Kesseler et al. published a model that accurately recapitulates the NER activity seen in a cell-free assay using 6-4 photoproduct substrates [3]. This model took advantage of two concepts to explain the speed and specificity of NER: cooperative binding and kinetic proofreading. Cooperativity is a well established feature of a variety of biological systems, and its mechanistic details are well understood. Less commonly encountered is kinetic proofreading, a concept first proposed to explain the accuracy of protein synthesis, which has an error rate significantly smaller than that predicted by the difference in free energy between correct and incorrect tRNAs binding to the ribosome [4]. To account for this difference, a number of irreversible steps (most commonly protein phosphorylation of ATP hydrolysis) are inserted between the initial binding and the final effector step. This effectively creates a time delay because at each intermediate, the only options are to proceed or dissociate and start the process over entirely. This action can exponentially increase the "effective" difference in free energy between two species, thereby accounting for specificity.

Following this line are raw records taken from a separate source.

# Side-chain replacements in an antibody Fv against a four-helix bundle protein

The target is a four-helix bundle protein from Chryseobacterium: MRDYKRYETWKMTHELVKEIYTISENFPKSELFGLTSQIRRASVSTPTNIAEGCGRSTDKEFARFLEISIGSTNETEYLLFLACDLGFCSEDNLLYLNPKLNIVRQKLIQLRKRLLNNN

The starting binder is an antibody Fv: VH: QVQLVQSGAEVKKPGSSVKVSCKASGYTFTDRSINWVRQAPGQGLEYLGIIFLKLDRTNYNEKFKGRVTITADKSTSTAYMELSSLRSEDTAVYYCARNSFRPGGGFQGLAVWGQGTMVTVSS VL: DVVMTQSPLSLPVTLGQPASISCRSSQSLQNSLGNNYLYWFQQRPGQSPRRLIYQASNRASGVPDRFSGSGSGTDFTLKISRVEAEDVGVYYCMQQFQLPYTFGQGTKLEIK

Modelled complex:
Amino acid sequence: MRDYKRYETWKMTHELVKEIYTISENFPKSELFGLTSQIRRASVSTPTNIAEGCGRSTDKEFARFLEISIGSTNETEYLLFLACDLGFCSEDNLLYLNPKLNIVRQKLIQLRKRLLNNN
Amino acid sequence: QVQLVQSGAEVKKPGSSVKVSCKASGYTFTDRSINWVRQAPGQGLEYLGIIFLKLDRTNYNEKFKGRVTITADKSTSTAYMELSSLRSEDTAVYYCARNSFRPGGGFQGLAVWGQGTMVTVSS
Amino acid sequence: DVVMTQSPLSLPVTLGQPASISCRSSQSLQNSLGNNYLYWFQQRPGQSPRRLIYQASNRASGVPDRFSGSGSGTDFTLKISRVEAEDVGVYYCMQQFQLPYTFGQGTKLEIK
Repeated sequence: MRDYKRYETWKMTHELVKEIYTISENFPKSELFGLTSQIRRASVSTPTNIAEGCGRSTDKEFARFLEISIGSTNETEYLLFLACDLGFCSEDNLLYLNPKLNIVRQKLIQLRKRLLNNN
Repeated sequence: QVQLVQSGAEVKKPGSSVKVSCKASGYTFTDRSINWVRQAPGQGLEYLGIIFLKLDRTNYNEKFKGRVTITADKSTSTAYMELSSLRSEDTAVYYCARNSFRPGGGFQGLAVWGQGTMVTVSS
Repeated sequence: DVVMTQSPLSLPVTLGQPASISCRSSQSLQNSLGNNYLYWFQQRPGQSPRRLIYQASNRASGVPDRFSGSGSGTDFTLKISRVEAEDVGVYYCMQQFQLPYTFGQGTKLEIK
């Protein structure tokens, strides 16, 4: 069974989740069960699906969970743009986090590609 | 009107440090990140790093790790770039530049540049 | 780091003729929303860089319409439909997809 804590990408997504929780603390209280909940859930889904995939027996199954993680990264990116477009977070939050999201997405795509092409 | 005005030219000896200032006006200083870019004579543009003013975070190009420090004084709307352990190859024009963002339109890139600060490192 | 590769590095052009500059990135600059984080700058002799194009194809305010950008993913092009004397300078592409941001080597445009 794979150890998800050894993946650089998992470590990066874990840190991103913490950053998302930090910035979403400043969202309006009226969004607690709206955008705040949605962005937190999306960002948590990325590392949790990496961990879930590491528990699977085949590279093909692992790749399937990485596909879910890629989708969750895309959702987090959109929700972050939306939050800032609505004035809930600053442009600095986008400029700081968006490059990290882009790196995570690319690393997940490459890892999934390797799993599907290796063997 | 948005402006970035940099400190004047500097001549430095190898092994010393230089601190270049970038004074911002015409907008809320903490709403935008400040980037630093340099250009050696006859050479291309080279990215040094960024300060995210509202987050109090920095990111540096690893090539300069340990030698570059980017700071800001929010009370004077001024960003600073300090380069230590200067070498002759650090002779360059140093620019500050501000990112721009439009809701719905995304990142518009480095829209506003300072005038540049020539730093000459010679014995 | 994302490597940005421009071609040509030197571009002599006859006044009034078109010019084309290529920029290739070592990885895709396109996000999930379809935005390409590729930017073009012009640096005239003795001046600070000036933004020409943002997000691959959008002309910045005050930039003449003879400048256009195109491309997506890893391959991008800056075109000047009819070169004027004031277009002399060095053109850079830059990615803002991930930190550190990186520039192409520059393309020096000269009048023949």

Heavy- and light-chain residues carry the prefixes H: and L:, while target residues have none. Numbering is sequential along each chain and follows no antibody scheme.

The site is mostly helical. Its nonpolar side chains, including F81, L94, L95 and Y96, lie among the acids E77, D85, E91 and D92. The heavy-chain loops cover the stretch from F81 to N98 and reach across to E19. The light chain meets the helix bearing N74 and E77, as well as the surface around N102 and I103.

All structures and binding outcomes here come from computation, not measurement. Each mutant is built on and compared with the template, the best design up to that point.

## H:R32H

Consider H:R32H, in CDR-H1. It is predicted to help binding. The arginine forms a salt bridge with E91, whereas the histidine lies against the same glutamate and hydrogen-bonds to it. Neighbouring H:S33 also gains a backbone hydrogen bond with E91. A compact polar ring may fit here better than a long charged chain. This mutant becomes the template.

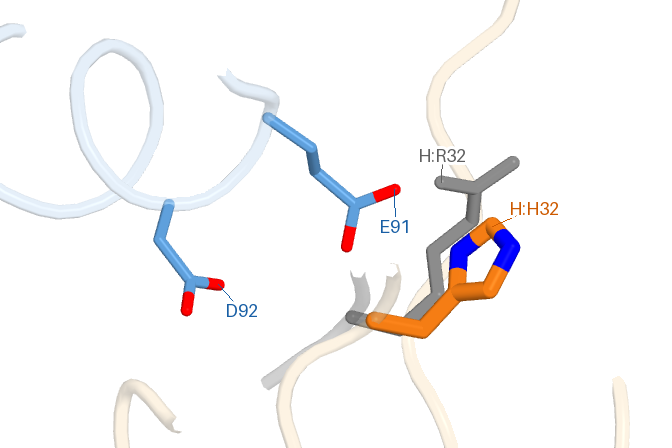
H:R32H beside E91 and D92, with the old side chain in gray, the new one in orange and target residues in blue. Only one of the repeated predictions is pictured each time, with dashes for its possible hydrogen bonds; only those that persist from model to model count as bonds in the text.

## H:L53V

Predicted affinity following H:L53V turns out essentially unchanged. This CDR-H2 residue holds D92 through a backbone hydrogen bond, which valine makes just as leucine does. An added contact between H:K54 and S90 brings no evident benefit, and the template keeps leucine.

While the general scheme of kinetic proofreading is well understood, its detailed mechanism is unique to a given system. In the case of NER, there are three kinetic proofreading steps that are dependent upon ATP hydrolysis. After each step there is a preincision complex (PIC) that can either fully dissociate or proceed to the next step. Kesseler et al. treated kinetic proofreading in a phenomenological manner by specifying that 10% of each of the reactions would lead to dissociation rather than the subsequent complex. While this model recapitulates experimental NER, it is not mechanistic and is not based on biologically founded or testable parameters.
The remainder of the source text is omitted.